By Marc Klaas
On Sunday, the killer called the local Fox affiliate collect to protest a news report that maintained the killer liked his cell at the Santa Clara County Jail. "Not so, this place sucks," he complained. Davis admitted killing Polly, but denied that the unrolled condom found on Pythian Road was his. "It's bad enough. Don't make it worse than it already is. I don't know where it (condom) came from. It's not the kind I had." This character thinks rape is worse than abduction and murder. Keep talking sucker. You just admitted to having condoms that night.
Turning Point is a transitional housing project for homeless men and women unable to obtain permanent housing and employment. Clients pay no rent and are encouraged to save money for an apartment. Case workers assist in securing employment, clothing, transportation and a variety of personal services. Doors are locked at 10pm, Sunday through Thursday and at midnight on Friday and Saturday. The alarm system is disengaged and doors unlocked at 6am. Although some parolees enter the program, Turning Point is not a half way house and does not knowingly accept violent offenders.
Unaware of his violent past, case worker and witness Laureen Lundin recommended the killer for Turning Point. The enthusiastic ex-con wanted to apply sheet metal skills learned in the penitentiary. Hired by a machine shop at $16 per hour, the killer quit when his salary bottomed out at $8 per hour.
Making twice the minimum wage, with a roof over his head, three meals a day and a superior lifestyle to that of most homeless people the convicted kidnapper spun out of control. His boasts of shooting and robbery intimidated the staff and clientele of Turning Point. Enraged and unemployed Davis spent most of his savings on an old Pinto and turned his attention toward his sister who squatted on an Indian Reservation 75 miles north of Petaluma. His new goal was to work the marijuana harvest with his brother in law. Ms. Lundin discouraged the lawless decision but issued overnight passes anyway.
Click here for a courtroom sketch of "The Rubber Lady". For permission to reproduce these images, or for information on court services, call Vicki Behringer (916) 972-8225.
Davis shaved his beard and stopped wearing a headband immediately after Polly's abduction. Otherwise, the increasingly sullen loner maintained an appearance of normalcy. Despite the fact that he was spending less and less time in the program, Ms. Lundin refused to believe that the increasingly sullen loner was implicated in the heinous crime. Upon entering the program on the July 4 weekend the ex-con understood that his "last chance" depended upon a willingness to take new skills into society and become productive.
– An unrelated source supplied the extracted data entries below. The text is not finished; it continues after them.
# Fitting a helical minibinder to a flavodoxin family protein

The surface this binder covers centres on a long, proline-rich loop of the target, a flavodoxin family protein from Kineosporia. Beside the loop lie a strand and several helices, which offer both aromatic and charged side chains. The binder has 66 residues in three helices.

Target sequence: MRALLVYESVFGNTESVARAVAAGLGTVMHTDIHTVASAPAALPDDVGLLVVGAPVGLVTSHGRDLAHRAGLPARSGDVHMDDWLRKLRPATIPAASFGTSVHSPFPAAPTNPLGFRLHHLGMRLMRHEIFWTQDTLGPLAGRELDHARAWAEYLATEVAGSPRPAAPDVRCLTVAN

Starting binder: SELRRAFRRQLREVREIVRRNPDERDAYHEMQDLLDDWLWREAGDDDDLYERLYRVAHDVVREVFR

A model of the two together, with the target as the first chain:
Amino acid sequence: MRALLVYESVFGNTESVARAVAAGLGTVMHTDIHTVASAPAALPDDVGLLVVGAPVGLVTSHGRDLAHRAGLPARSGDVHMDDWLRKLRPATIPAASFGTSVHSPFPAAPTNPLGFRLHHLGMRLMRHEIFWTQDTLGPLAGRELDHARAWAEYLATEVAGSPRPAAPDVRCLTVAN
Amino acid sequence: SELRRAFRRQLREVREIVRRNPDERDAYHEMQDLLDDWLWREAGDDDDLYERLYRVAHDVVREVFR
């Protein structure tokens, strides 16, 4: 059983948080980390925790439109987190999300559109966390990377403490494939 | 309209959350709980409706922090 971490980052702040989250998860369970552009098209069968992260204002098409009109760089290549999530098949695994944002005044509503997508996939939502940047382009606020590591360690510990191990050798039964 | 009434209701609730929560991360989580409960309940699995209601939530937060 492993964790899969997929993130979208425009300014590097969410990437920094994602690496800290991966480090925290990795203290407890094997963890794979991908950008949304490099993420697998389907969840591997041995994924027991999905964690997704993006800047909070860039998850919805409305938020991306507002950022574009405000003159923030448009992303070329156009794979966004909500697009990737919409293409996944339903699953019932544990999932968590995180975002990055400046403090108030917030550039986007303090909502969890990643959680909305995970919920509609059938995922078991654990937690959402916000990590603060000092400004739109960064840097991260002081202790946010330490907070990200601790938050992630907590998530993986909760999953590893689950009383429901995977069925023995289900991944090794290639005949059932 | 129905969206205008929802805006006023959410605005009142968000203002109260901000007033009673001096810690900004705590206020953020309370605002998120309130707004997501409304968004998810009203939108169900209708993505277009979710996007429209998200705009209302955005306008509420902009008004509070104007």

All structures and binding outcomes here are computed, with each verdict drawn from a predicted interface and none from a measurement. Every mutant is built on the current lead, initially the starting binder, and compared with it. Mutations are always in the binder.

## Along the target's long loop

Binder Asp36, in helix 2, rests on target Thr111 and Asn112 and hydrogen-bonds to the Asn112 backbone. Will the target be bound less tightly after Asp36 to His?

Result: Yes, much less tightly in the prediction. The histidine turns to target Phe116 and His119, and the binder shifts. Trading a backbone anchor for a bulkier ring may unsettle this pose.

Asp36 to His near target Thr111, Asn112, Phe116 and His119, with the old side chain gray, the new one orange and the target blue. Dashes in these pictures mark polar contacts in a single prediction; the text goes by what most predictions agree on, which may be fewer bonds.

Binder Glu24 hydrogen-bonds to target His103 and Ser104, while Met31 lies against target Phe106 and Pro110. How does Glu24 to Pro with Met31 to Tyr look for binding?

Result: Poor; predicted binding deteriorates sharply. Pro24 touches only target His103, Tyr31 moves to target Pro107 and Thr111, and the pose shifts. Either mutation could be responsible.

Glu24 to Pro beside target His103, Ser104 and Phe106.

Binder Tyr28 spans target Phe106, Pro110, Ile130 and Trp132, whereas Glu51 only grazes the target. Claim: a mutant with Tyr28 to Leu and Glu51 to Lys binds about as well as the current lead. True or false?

The defense introduced an incident to illustrate the humanity of the killer. One night he brought a leashed dog to Turning Point. He fed the dog and returned it to the owner the next day. Was this a benevolent act or simply a ploy to get a reward? As a youth Davis doused cats in gasoline and set them on fire. He threw a knife into the heart of his own dog and laughed as it rolled down a hill. For this killer there was no turning point.